IMF Rep blames fiscal policy for Mongolia’s inflation
Mongol Bank’s actions defended
Mr. Steven Barnett, the IMF Representative for Mongolia, shared his views on the recent developments around the exchange rate.
-On January 2, 2012 petroleum importers raised retail prices by Tog 300 per liter, relating their decision to the exchange rate depreciation. Have you looked at this issue and would you agree to the petroleum importers’ explanation?
-We have not looked specifically at the petroleum market in Mongolia, so I would rather not comment on that.
However, I would like to make a general point.

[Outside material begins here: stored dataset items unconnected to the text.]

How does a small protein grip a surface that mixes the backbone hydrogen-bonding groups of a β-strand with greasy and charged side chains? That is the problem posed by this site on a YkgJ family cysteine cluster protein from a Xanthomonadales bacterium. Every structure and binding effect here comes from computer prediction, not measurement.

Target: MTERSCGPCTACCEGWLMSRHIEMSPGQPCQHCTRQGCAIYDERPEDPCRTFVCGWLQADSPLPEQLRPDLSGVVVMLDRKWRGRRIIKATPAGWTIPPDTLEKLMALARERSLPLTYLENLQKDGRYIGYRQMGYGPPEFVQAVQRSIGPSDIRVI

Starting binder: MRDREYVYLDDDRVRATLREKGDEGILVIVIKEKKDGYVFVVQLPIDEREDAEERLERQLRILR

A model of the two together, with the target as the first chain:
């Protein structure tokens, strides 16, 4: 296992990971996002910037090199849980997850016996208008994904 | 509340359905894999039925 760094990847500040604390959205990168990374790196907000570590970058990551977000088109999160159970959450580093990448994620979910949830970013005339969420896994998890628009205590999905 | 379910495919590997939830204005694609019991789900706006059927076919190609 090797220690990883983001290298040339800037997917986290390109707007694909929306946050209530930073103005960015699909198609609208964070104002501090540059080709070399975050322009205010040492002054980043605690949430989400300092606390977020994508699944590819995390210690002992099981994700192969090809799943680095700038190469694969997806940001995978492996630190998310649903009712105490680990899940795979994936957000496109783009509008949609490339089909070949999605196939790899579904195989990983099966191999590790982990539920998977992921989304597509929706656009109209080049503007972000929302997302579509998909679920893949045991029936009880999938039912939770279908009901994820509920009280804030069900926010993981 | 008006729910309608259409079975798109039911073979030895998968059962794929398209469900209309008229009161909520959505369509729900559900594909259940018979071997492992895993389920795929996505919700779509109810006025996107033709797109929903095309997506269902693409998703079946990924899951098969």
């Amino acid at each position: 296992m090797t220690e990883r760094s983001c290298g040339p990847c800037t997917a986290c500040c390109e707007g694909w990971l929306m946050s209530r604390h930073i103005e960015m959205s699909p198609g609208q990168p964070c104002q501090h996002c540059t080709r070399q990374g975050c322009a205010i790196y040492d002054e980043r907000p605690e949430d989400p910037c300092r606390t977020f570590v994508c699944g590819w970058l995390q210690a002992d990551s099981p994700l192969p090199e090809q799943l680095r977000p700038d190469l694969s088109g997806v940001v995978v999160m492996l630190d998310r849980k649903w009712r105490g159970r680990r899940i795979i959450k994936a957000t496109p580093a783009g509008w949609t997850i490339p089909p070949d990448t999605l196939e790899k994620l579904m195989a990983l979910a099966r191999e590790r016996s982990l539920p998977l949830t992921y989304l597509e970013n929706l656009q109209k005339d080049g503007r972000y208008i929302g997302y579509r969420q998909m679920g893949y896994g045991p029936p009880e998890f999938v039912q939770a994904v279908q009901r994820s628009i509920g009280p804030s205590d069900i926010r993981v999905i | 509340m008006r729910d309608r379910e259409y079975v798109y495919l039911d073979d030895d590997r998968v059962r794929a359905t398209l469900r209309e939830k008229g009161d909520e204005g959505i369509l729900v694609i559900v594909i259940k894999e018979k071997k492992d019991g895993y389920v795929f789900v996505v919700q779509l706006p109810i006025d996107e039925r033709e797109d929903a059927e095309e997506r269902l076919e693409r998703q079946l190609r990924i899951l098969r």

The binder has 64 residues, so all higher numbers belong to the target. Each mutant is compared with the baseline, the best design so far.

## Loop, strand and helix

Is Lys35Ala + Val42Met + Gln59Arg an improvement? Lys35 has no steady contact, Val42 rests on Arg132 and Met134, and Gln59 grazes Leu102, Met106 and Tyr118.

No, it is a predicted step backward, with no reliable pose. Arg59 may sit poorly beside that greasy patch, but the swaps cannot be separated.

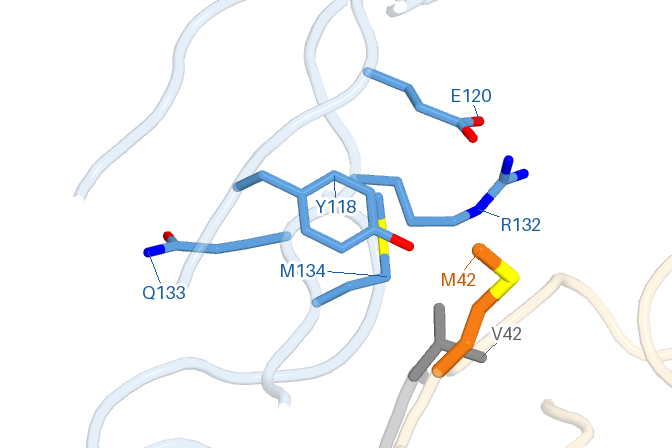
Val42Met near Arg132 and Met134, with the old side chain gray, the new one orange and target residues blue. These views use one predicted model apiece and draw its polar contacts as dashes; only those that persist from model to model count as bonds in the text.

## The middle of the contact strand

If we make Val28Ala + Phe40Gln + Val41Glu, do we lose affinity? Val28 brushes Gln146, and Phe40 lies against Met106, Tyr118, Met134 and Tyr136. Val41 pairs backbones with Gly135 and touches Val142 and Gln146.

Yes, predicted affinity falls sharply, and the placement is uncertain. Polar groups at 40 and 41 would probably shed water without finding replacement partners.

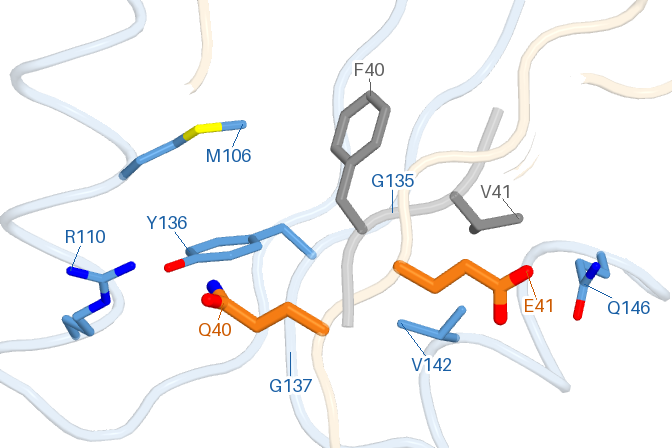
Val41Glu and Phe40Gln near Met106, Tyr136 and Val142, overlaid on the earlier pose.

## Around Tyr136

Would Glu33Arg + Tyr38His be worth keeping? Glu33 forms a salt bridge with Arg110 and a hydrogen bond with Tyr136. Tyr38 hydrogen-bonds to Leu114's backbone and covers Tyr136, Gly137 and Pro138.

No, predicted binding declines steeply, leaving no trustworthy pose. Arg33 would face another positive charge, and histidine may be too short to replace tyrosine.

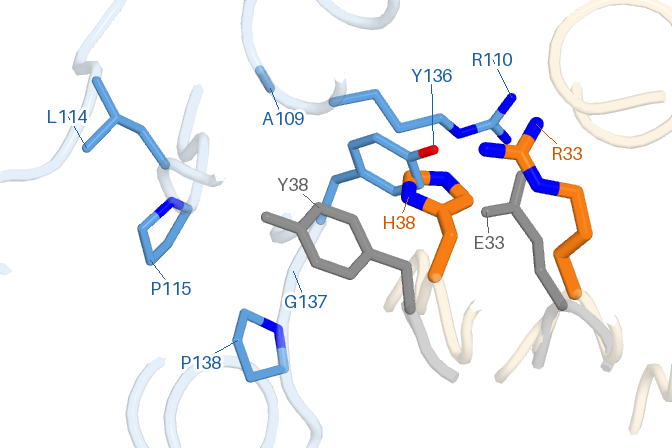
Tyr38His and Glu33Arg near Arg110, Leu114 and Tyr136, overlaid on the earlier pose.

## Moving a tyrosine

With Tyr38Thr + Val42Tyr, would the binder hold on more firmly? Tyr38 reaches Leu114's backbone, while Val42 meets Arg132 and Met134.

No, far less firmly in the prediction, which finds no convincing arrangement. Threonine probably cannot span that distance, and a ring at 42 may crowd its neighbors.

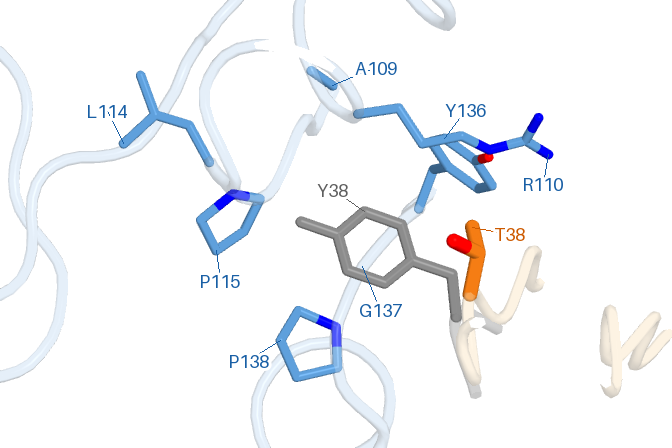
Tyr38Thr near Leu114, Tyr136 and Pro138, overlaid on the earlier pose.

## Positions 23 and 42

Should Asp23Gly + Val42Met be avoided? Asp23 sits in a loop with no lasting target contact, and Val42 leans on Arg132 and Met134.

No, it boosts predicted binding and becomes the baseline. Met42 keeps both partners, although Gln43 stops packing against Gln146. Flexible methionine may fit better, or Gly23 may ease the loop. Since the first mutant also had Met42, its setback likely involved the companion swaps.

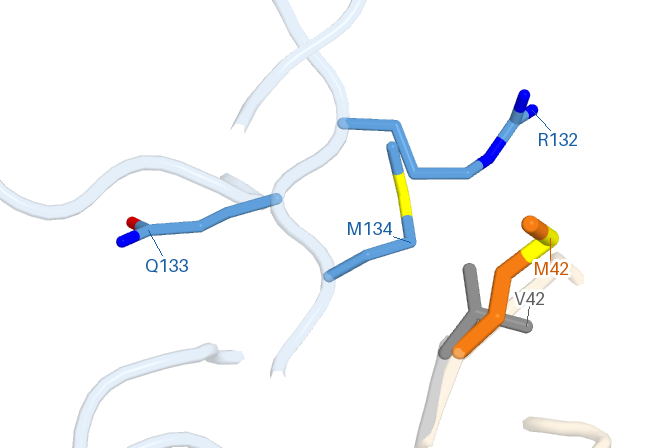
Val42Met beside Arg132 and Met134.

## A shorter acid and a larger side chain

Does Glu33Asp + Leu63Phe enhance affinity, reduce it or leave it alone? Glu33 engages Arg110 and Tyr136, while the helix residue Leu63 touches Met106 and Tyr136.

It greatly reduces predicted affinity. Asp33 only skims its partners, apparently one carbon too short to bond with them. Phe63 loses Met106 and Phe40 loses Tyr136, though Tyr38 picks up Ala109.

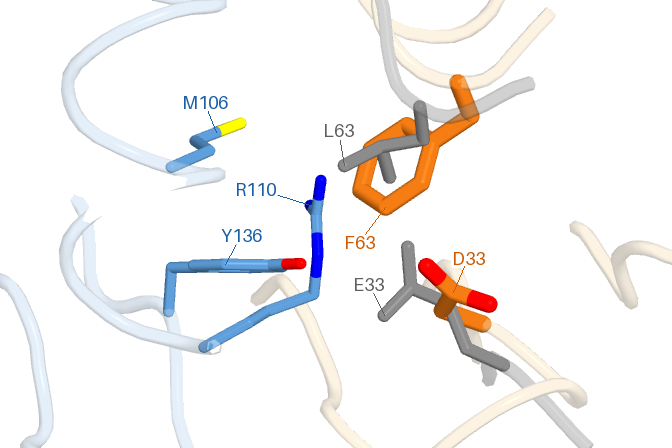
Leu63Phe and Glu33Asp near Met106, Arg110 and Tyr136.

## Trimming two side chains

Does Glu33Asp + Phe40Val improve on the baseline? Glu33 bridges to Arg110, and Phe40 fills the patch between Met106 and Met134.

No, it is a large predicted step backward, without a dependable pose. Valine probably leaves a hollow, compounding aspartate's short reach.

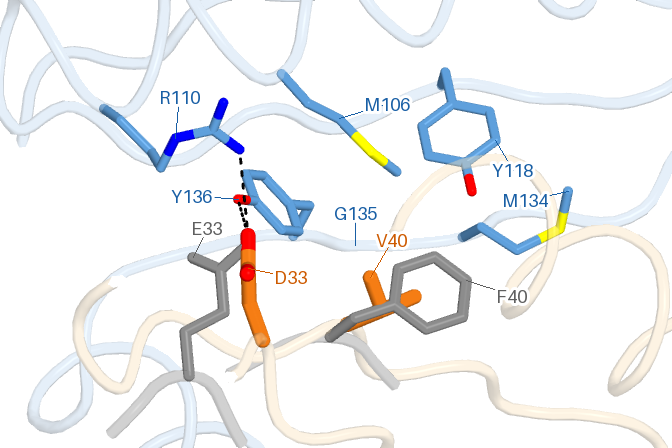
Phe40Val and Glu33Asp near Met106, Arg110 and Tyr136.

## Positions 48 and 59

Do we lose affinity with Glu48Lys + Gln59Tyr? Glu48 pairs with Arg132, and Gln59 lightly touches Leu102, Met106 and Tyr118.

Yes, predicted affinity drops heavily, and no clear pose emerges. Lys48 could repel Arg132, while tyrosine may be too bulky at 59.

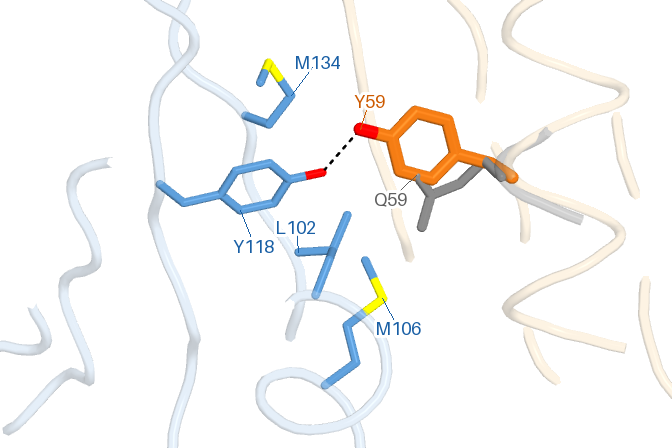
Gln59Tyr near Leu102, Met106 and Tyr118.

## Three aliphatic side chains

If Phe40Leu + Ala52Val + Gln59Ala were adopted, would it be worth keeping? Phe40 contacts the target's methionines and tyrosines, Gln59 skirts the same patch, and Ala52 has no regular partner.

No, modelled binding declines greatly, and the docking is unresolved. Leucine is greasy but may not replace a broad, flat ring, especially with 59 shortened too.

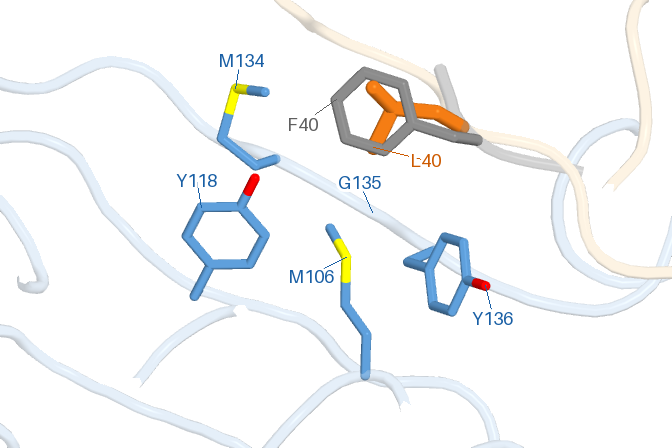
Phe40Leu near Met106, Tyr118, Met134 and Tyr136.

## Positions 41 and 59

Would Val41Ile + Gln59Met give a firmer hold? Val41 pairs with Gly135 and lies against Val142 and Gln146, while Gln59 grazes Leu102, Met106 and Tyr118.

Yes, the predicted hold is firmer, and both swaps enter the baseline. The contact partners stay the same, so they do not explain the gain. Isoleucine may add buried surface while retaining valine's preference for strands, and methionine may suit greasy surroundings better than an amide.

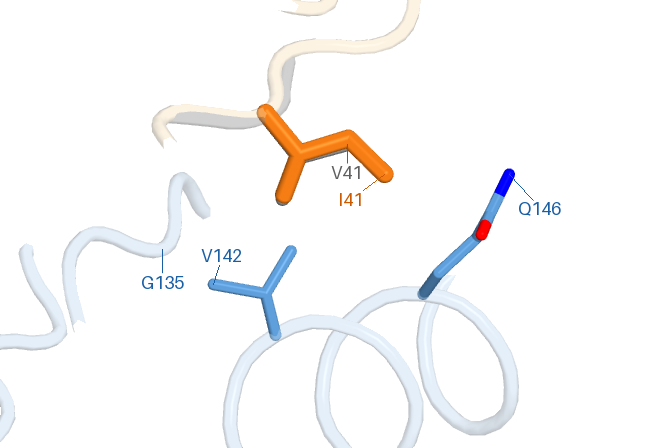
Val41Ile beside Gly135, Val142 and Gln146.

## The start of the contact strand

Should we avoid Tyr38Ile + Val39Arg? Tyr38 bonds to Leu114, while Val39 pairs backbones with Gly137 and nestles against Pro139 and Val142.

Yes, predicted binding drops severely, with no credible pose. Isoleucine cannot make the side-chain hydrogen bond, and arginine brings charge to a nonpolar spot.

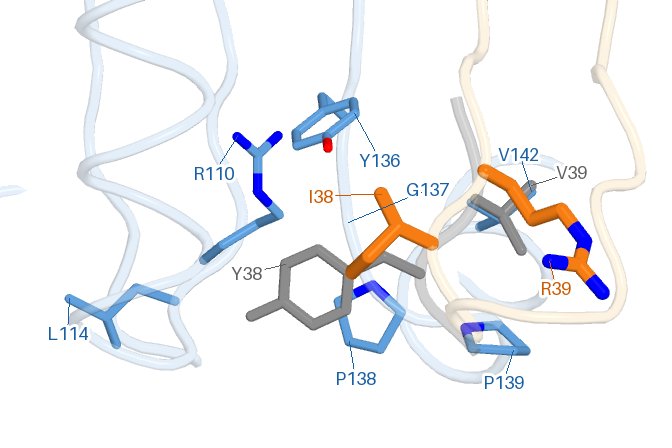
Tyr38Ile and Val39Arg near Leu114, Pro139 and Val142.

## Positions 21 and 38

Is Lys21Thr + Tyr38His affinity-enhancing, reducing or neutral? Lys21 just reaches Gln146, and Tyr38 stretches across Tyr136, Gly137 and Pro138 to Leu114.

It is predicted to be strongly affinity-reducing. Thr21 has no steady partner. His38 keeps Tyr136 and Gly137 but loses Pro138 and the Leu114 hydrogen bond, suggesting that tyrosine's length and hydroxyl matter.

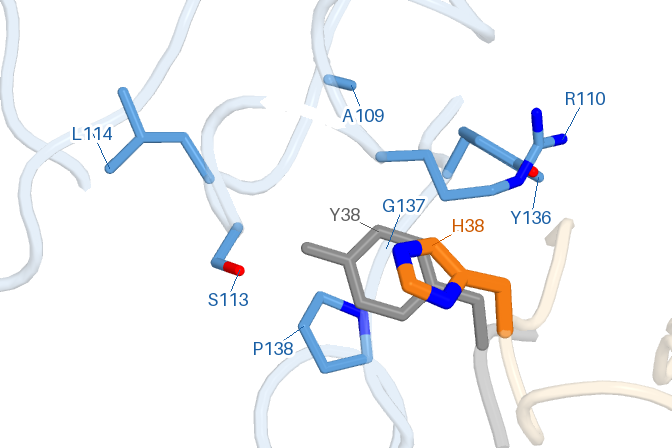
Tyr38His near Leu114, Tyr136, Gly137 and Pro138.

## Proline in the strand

The cost of petroleum in a country depends on the international price of oil—typically quoted in US$—and the country’s exchange rate. So, it is natural for the price, which of course should be linked to the cost, to move with changes in global oil prices and the exchange rate.
-Many businessmen and economists believe that the BOM should be held responsible for the increase in petroleum prices. What do you think? 
-I disagree completely. In fact, we have consistently applauded the BOM—and continue to do so—for their management of the flexible exchange rate regime. Indeed, the tightly managed exchange rate in 2008 was a key factor behind the last economic crisis. Therefore, we see the continuation of the flexible exchange rate regime as a critical line of defense for preventing another crisis.
This is especially important because of the irresponsible fiscal policy that has been put in place by the government. The extraordinary growth in spending is overheating the economy, leading to  high inflation, rapid growth in imports due to excessive domestic demand, and macroeconomic uncertainty—and these factors are influencing the exchange rate. The BOM is doing the right thing by allowing the exchange rate to move in line with the evolving market conditions.
-The Bank of Mongolia has informed that it is doing intervention on the FX market to reverse the recent depreciation. Is it sufficient?
-We support intervention to smooth excess volatility in the foreign exchange market but not to resist depreciation (or appreciation) pressure. Smoothing excess volatility is fundamentally different than intervention aimed at targeting a specific exchange rate or preventing depreciation. In particular, under a flexible exchange rate regime the market guides the exchange rate up or down based on evolving conditions.
Intervention takes place only to smooth out the impact of say a particularly large transaction or other short- term disturbance in the market.
-Mongolia’s international reserves now stand at over US$ 2 billion. How sufficient are they by international standards?
-The level of reserves is adequate to comfortably support the existing flexible exchange rate regime. Indeed,
that is one of the big benefits of the current flexible exchange rate system. In this regard, it is worth recalling how the fixed exchange rate policy in place previously was a key contributor to the last crisis. Specifically, the BOM was running out of international reserves in a destined-to-fail attempt to defend the exchange rate and the crisis came to a head as the BOM came close to running out of reserves.
The bottom-line, therefore, is that the flexible exchange rate regime in place now is critical for avoiding a repeat of that crisis. Especially critical given that fiscal policy has returned to the boom-bust ways of 2006-8.
-What are the reasons for the US$ appreciation in Mongolia? In contrast, globally, the US$ and Euro are depreciating. Is this related to a crisis?
-As a general rule, economists are not very good at forecasting shortrun (less than a year) changes in the 
exchange rate. Or, put differently, short-run fluctuations in the exchange rate are inherently difficult to understand, as they reflect evolving market conditions and sentiment. Having said that, many factors could be behind the recent moves, including external considerations (such as an increase in global risk aversion which has tended to cause the U.S. dollar to appreciate and the euro to depreciate in 2011) and domestic factors (such as concerns over macroeconomic stability related to the government’s fiscal policy which has tended to put downward pressure on Mongolia’s currency).
-Down the road, what policies and measures are needed to appreciate the exchange rate and thereby bring down prices of goods?
-No policies are needed, as the
BOM should not try to appreciate the exchange rate. The flexible exchange rate regime currently in place is the best policy for Mongolia. And, a flexible exchange rate regime means that the central bank does not try to appreciate nor depreciate the rate. The best way to control inflation is to have a more responsible fiscal
policy. The extraordinary increase in government spending in 2011 and planned for under the 2012 budget are the key drivers of rising prices of goods. The public’s well-placed concern about rising cost of living should be addressed, therefore, towards fiscal policy and not the BOM.